Friday, December 15, 2023

Life is Savage

 
 
     I have been blessed in my life, and I'm aware of that.  In fact, I am reminded almost on  a daily basis of how lucky I've been.  How little real loss I have known. That ended yesterday.
 
     My family dynamics, like many these days, are convoluted, to say the least. The short version is this: my granddaughter, my Darling Girl has two older brothers. Technically, they are half brothers but I don't do fractions so, brothers. And therefore, grandsons in my heart.  Yesterday, the oldest boy was killed in a car accident on his way to work. No other vehicles were involved. We may never, probably will never, know what happened, other than his car rolled over and slammed into a tree. Did he fall asleep? Was he maybe texting while driving? Knowing him, how responsible he was, the latter seems unlikely.
 
     The only thing we do know is that a beautiful young boy  lost his life and the world is poorer today because of it. I never saw him angry. I never saw or heard him do anything mean or small. He was a gentle dreamer. He was the perfect big brother to his younger siblings. Loving, kind, protective. 
 
     I've heard people comment how the holiday season, from Thanksgiving through New Years, holds no meaning for them because someone they loved passed away during that time. I understood that in my head but, today, I feel it in my heart.  He was "only" my non-biological grandson and I'm shattered.
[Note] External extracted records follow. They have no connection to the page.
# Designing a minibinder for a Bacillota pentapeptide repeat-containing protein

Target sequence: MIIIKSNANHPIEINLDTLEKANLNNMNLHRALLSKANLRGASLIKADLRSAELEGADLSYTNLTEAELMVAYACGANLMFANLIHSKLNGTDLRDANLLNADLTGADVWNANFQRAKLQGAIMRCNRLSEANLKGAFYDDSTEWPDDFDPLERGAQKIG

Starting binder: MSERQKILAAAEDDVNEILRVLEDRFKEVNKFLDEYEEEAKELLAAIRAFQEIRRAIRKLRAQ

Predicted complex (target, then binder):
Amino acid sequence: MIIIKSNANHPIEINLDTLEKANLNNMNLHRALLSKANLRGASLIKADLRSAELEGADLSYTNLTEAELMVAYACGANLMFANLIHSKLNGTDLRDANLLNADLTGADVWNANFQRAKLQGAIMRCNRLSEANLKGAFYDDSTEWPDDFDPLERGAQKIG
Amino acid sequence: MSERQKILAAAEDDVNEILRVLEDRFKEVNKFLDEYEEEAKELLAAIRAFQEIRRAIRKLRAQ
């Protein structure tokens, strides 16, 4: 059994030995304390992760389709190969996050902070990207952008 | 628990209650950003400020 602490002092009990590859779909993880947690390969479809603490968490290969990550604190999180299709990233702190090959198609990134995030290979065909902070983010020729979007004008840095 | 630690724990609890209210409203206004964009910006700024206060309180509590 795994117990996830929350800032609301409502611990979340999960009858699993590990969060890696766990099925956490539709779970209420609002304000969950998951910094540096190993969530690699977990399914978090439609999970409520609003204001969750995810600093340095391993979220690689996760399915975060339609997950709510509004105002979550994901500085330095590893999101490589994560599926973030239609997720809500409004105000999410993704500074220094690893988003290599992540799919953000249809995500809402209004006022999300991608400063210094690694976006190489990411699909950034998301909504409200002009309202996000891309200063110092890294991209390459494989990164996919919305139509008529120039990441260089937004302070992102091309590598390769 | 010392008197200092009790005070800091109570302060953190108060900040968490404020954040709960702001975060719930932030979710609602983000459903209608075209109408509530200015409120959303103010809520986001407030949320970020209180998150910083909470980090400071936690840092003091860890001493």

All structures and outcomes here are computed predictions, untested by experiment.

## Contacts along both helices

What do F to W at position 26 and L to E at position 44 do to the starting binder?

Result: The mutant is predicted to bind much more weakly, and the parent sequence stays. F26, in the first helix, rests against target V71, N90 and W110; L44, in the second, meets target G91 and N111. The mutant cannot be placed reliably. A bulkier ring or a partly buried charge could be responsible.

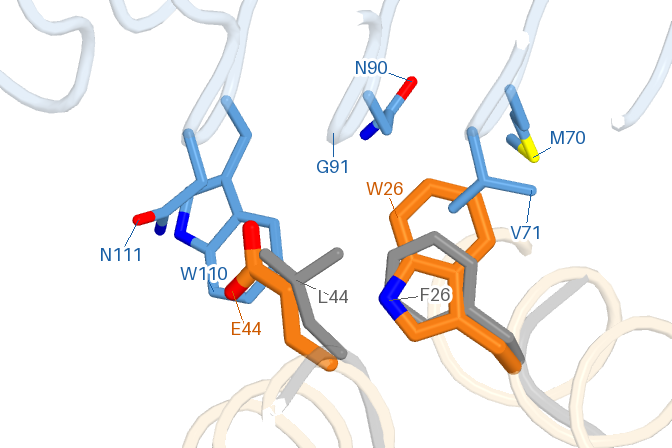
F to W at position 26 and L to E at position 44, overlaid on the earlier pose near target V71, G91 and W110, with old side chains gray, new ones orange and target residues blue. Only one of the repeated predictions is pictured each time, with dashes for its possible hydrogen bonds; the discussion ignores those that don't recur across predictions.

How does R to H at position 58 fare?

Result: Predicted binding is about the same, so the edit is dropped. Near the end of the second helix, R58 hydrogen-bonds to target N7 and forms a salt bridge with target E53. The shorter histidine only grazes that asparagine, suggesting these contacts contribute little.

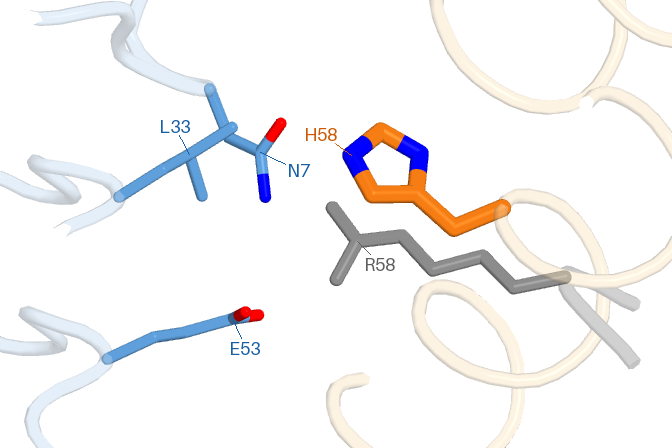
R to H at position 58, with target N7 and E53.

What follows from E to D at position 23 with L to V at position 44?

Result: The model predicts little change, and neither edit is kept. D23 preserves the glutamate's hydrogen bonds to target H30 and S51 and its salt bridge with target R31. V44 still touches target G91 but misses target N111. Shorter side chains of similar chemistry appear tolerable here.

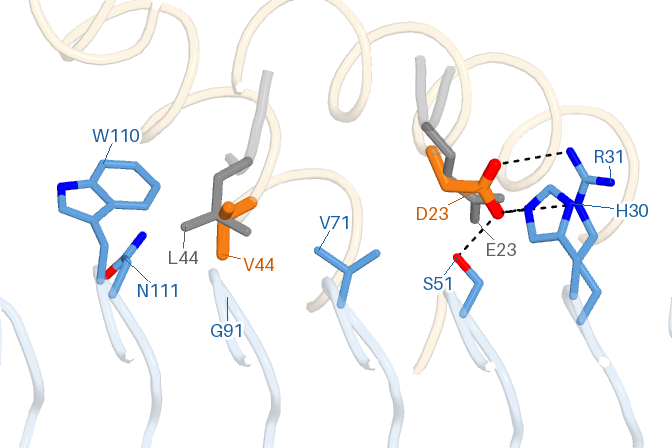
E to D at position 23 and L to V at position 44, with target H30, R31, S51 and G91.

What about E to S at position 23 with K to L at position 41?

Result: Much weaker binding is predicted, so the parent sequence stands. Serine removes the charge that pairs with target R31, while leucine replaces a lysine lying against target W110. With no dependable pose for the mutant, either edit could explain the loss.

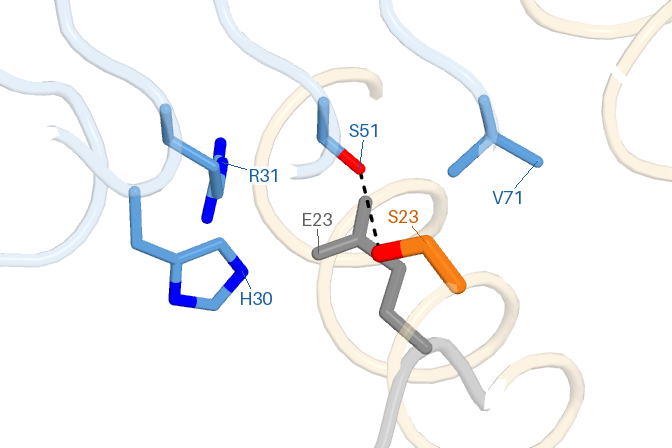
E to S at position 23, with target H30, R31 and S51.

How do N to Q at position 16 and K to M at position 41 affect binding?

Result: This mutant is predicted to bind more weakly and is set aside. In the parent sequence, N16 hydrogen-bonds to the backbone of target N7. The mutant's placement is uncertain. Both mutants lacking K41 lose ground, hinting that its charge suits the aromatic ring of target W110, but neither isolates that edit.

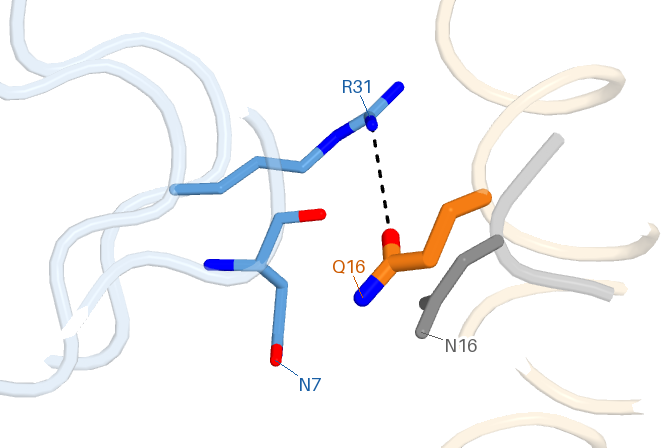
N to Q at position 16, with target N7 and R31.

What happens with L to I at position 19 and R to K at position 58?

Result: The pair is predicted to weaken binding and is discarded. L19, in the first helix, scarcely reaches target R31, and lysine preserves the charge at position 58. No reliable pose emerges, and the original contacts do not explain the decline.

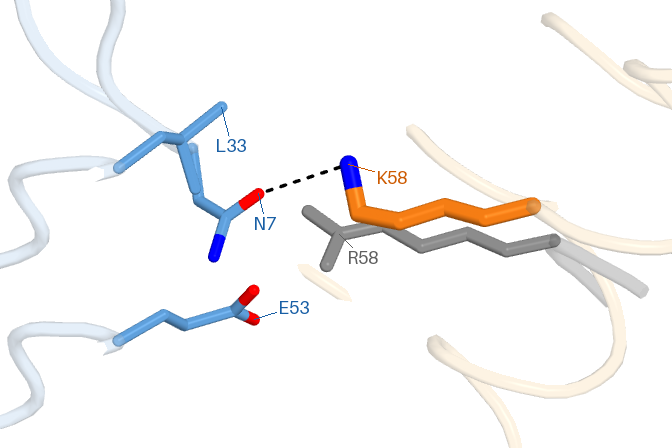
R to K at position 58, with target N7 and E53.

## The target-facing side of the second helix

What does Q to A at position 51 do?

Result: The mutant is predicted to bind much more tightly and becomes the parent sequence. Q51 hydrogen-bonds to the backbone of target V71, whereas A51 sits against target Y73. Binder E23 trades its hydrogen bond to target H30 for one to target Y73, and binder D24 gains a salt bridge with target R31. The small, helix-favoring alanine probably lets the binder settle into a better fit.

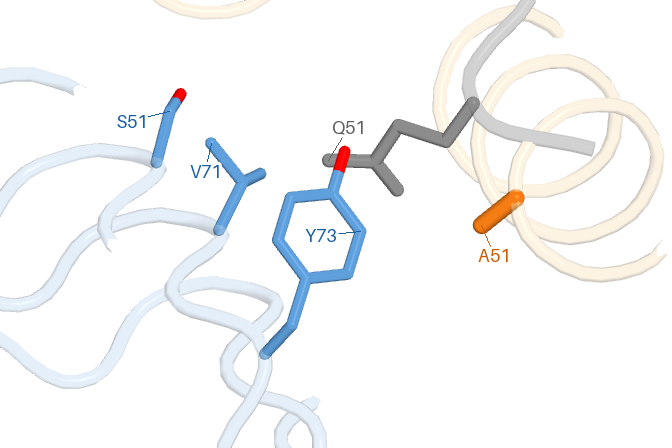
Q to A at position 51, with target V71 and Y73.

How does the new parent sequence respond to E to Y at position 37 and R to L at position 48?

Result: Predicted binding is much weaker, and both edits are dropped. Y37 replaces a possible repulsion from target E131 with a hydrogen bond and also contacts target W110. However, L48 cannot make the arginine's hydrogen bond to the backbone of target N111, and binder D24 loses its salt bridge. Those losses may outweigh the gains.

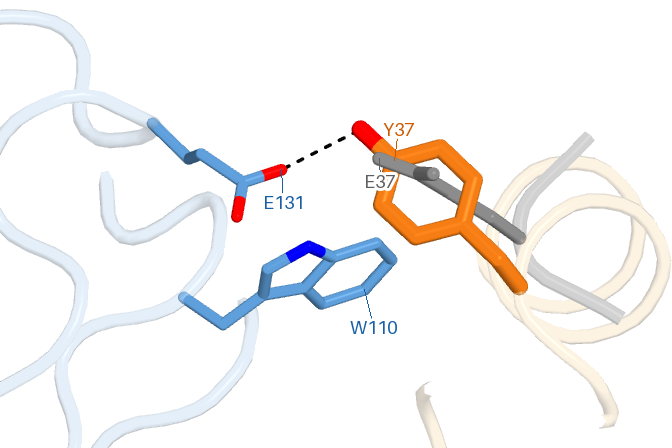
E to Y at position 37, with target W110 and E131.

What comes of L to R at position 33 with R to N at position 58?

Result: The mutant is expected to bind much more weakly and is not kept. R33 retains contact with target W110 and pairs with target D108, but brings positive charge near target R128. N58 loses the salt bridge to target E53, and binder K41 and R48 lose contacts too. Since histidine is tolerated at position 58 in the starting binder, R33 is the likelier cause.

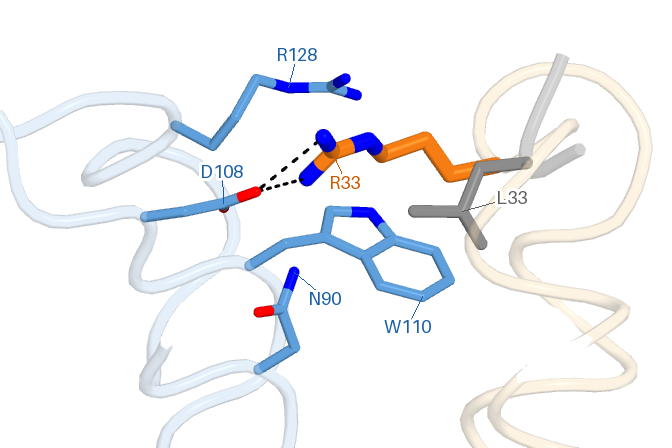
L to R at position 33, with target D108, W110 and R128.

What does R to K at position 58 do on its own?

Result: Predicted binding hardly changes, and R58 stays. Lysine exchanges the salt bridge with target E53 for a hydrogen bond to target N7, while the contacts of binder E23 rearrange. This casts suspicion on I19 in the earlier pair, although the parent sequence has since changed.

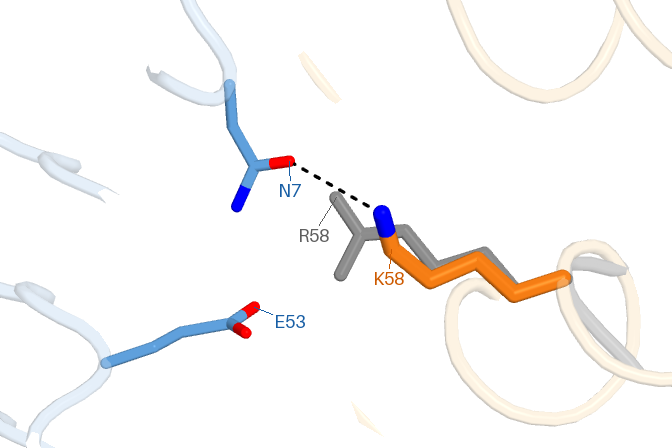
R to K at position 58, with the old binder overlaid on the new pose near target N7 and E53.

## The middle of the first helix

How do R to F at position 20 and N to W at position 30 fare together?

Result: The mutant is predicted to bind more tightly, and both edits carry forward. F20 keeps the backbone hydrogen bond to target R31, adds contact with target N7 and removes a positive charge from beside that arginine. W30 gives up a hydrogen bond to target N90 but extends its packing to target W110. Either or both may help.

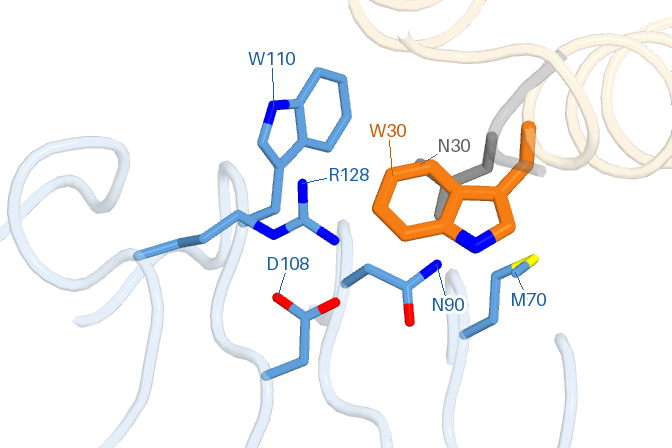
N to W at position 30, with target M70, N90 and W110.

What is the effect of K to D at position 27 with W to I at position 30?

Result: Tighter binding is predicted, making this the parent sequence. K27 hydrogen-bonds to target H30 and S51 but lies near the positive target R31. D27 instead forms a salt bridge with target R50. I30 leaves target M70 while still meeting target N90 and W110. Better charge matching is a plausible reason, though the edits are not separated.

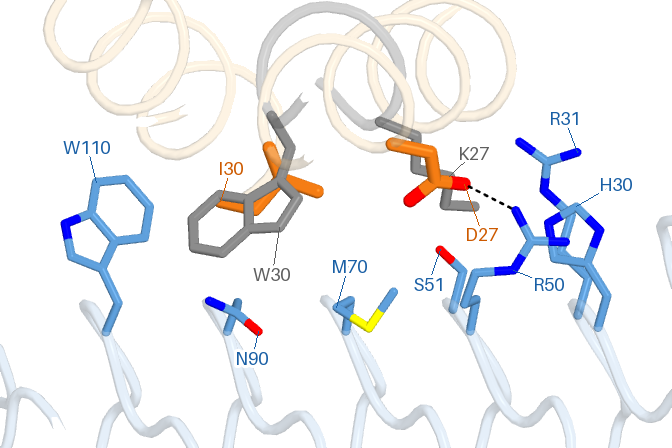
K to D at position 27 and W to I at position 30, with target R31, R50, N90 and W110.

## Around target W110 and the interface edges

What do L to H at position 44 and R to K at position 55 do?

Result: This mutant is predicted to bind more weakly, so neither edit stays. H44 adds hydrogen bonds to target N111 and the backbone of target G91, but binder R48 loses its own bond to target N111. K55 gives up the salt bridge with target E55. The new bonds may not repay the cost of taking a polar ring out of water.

I cannot, can not, imagine the grief and devastation being suffered by his real family. His grandparents who raised him, the other grandparents who were ever present in his life, his younger brother and sisters who loved him with every fiber of their young hearts. 
 
     I'm not a close part of that family.  I'm not related by blood; I'm the grandma grandma, not the parent grandma. The ranks have closed, as they should, while they process their grief and struggle to come to terms with this awful new reality. I've let them know I am here. I am available if they need me. Knowing that is all I can do doesn't make me feel any less useless and lost.


 
                                                       

Tuesday, November 28, 2023

Hopefully Not The Winter Of My Discontent

      

 


     The end of November is within sight. We had snow flurries yesterday and our first sticking snow last night. It didn't amount to much, just a coating, and it will melt quickly once the sun comes up but, it's there, a harbinger of things to come. For the first time this season our high temperature won't even reach the freezing mark, although there is a warm-up (with daily rain) in the forecast.
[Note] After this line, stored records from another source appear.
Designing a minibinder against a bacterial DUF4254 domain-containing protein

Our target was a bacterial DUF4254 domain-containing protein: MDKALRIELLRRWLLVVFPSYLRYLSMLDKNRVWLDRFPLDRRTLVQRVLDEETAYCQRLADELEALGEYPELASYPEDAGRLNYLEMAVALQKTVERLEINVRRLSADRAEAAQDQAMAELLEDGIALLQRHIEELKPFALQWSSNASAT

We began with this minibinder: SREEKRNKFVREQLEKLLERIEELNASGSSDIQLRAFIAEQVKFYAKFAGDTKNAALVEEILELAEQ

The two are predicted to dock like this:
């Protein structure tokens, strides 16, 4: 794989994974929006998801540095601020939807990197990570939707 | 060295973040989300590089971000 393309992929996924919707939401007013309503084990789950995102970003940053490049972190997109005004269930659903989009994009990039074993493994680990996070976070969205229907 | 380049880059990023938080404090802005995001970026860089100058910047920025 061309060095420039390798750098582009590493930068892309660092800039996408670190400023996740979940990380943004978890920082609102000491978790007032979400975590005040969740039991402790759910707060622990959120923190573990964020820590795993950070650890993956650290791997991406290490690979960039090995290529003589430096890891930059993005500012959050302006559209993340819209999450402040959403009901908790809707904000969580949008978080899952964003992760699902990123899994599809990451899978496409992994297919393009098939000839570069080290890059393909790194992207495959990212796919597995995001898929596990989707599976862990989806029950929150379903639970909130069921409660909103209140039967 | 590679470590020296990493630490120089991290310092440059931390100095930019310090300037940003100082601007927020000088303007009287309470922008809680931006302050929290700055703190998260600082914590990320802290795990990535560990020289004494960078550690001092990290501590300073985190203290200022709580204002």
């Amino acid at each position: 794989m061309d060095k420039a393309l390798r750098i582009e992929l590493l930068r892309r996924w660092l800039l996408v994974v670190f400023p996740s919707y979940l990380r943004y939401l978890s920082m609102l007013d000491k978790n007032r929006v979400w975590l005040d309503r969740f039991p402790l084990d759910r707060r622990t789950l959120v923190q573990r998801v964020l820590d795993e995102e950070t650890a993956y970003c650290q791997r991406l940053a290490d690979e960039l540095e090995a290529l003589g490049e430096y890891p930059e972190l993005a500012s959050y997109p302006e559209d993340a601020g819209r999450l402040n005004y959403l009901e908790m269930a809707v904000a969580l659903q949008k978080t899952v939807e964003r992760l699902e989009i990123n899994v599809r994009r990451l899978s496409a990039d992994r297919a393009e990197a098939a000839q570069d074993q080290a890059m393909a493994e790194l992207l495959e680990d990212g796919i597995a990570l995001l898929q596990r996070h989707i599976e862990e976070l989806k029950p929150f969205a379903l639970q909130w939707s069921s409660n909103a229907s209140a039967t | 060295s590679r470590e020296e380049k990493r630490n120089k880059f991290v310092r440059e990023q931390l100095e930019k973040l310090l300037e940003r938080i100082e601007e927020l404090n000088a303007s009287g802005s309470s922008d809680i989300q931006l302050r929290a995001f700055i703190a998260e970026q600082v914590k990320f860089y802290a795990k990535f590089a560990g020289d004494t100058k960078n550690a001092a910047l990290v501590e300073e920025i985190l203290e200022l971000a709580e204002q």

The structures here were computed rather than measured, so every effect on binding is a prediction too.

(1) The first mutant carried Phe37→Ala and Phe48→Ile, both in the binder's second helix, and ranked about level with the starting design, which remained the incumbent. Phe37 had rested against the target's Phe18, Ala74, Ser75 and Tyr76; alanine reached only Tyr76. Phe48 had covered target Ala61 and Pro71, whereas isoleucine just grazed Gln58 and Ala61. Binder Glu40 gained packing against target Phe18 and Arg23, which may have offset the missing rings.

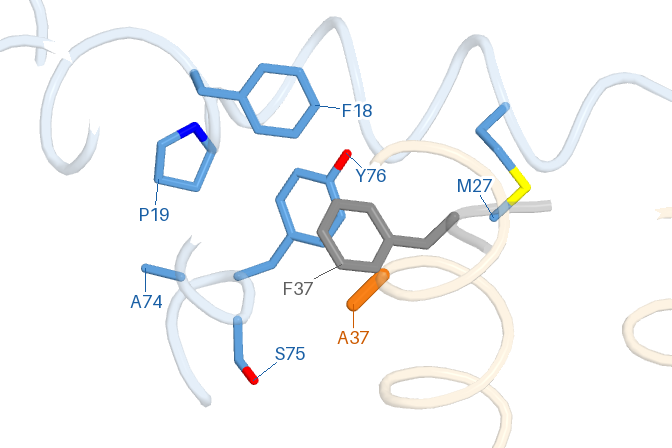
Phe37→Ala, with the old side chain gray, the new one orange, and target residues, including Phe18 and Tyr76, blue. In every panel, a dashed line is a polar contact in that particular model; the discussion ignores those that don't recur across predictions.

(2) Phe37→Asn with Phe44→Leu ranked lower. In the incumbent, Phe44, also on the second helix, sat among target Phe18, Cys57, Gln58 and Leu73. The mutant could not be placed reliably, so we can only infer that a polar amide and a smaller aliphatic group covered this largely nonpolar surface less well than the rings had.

    I used to really like winter - wrapped in a heavy coat, with the thick, warm, blood of youth pulsing through my veins, breathing in deep lungfuls of air so cold it felt like it would shatter if you "pinged" it with your finger. I wondered at the beautiful silence that came with heavier snowfalls, and would often stand outside in the dark, quarter sized snowflakes swirling around me, and listen to see if I could hear them join their brothers and sisters on the ground. Sometimes, I could.  

    I loved making the first tracks across a field of white, loved being the first car on the road on my way home from work. That drive, although little more than a mile, was often magical. The road was lined with trees and, when we had a wet snow, it would cling to every tree, branch, twig, and weed along the way. I started calling these "wedding-cake-snows" because driving on a pristine white road, with snow covered branches bowing down above me, and surrounded by snow capped weeds along the fence lines, it truly felt as though I were driving through a wedding cake with mounds of beautifully piped frosting.

    Maybe it was the lack of funds that eventually made proper outdoor gear harder to come by, maybe it was the rising price of fuel that made old, drafty houses difficult to keep warm, or maybe it was simply old age but, somewhere along the years, I've lost the joy of winter. I spend most of it in my snug little house, or a warm car on my way to somewhere else warm.

     I'd like to find the magic again, this year, if only for a couple times.  I'm not verging on destitution anymore and, if I set my mind to it, I can overcome the habits I've acquired, bundle up, step outside, and listen to the snow.